= The Bancroft Times =

Canadian weekly newspaper

The Bancroft Times is a weekly newspaper in Bancroft, Ontario, Canada, founded in 1894.

==History==

The Bancroft Times was founded in late 1894 by John Bremmer. John Bremmer wrote and published about the newspaper on November 7th 1894 and then published the first edition on December 7th the same year. An annual subscription for the newspaper cost $1. The first offices were on Hastings Street North, Bancroft, Ontario.

John Bremmer sold the company to brothers David H. Morrison and W.E. Morrison in 1897 and launched a rival newspaper The Bancroft Recorder. W.E. Morrison left the company three years later.

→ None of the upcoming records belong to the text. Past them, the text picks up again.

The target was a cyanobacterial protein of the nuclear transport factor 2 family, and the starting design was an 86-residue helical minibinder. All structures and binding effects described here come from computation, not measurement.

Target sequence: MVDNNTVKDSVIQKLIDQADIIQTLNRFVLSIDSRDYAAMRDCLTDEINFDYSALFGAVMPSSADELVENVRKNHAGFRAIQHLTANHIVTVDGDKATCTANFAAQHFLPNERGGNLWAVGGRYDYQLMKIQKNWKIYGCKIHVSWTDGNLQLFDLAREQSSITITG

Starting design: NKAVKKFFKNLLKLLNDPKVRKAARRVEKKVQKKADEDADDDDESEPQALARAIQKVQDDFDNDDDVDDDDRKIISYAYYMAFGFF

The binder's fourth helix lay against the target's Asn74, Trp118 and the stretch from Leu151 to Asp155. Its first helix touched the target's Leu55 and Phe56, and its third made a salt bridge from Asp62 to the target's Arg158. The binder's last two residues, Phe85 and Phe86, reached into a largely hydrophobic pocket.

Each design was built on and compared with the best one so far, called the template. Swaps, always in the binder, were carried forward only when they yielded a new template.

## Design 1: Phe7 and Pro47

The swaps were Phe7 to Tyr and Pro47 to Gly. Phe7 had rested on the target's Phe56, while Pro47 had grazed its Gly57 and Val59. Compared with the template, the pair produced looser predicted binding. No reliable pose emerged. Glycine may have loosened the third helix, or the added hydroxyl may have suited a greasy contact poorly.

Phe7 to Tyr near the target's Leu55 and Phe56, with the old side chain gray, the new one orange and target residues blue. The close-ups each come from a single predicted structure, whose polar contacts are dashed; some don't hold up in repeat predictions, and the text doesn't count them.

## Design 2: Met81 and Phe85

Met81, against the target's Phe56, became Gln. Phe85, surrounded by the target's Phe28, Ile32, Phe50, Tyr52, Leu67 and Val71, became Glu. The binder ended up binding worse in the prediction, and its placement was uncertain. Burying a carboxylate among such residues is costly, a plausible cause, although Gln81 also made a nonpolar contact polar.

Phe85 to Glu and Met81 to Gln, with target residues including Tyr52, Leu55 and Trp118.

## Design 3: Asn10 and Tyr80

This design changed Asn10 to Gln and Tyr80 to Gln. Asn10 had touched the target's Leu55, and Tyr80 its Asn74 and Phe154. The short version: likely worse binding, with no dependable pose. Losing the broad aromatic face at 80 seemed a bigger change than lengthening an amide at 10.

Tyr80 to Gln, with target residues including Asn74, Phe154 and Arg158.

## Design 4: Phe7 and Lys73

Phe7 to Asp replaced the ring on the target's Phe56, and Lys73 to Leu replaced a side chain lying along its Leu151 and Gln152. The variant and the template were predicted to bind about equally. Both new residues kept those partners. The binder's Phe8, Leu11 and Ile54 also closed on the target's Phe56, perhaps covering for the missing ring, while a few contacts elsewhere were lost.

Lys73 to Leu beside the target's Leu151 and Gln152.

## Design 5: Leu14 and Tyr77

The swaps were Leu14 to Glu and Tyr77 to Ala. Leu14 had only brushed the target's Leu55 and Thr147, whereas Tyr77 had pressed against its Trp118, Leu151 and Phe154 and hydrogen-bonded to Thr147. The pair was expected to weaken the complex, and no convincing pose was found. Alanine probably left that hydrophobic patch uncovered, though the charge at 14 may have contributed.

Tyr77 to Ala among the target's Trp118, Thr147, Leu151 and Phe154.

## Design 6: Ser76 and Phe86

The company's offices relocated to Bridge Street on October 1899.

Harry Morton Price worked for the newspaper as an apprentice from 1905 until 1908 and bought the company on in late 1918.

Harry Morton Price's stepson Stanley Russel Walker joined the company as an apprentice in 1927. When he left to take part in the Second World War, the production was done by Harry Morton Price and Hilda Allerbeck (Stanley Russel Walker's sister). When Stanley Russel Walker returned from the war, he became a business partner and co-owner of the newspaper with Harry Morton Price. Harry Morton Price's health forced him to retire in 1957.

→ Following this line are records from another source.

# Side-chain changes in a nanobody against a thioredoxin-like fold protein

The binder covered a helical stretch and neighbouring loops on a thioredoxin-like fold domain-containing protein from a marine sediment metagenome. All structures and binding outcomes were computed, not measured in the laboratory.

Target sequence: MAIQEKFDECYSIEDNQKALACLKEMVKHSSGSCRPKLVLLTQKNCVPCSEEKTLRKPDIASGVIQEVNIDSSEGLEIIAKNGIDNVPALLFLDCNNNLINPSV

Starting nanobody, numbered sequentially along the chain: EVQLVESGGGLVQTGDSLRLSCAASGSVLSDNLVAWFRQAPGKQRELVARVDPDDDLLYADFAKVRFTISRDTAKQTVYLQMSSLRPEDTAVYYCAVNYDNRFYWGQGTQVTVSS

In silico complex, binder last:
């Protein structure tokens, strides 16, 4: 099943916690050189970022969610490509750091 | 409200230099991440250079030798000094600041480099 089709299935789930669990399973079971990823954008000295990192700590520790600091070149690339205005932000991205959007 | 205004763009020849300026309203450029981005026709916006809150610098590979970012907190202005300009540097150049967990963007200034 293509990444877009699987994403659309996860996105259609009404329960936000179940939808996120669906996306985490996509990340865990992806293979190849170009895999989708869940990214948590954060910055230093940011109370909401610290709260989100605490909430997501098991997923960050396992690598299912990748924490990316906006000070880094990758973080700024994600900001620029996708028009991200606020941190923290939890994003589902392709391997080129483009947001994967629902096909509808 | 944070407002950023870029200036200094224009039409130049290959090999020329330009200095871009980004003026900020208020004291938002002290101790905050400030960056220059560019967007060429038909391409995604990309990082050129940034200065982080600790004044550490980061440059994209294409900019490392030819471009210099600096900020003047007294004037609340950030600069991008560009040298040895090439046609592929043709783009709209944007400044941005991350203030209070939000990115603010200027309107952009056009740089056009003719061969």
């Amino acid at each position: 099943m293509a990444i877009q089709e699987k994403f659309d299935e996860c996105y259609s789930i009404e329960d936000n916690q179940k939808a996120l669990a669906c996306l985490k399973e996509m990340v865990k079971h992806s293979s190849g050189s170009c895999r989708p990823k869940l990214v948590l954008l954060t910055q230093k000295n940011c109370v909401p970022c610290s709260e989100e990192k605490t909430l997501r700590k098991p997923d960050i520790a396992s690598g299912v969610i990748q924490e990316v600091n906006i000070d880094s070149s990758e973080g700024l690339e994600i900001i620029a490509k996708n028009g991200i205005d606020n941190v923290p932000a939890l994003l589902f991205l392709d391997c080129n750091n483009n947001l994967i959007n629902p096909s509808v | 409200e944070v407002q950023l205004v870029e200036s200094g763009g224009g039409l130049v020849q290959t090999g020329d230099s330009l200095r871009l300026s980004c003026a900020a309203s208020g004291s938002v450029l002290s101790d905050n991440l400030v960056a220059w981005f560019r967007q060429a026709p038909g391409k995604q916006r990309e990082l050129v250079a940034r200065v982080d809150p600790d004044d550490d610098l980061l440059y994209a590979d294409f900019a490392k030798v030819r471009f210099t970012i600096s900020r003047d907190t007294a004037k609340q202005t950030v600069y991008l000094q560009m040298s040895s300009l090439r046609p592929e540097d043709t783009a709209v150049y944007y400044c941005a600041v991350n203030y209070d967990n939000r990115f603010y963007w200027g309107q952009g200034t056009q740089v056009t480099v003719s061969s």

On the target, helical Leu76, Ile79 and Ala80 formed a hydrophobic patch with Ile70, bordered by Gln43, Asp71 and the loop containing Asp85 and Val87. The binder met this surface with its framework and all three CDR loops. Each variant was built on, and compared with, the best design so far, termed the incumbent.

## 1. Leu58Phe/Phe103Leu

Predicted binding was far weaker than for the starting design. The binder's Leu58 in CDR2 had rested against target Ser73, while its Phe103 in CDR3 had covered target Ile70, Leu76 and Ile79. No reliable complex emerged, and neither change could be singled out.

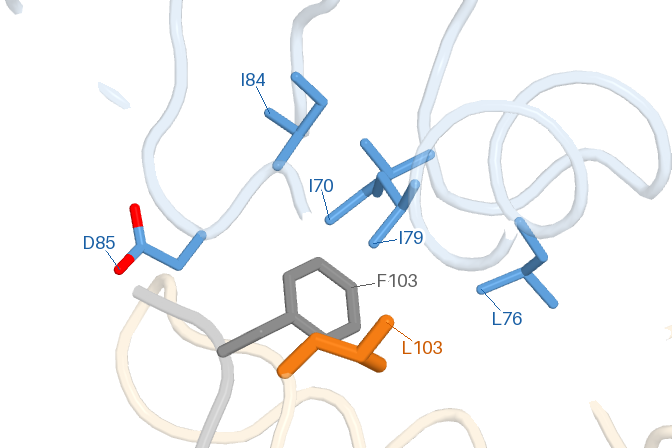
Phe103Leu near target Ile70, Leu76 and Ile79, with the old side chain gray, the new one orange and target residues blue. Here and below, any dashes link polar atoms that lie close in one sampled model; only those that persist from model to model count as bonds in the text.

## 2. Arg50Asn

In 1963, Stanley Russel Walker relocated the offices to 93 Hastings Street North. Stanley Russel Walker died in 1965 and his wife Eva, and their four sons, Frank, David, Dean and Roger, managed the publication. Eva died in 1999 and Roger Walker left the business in 2000. Frank and Dean Walker sold the business to White Pine Media in June 2018. The paper's publisher is David Zilstra.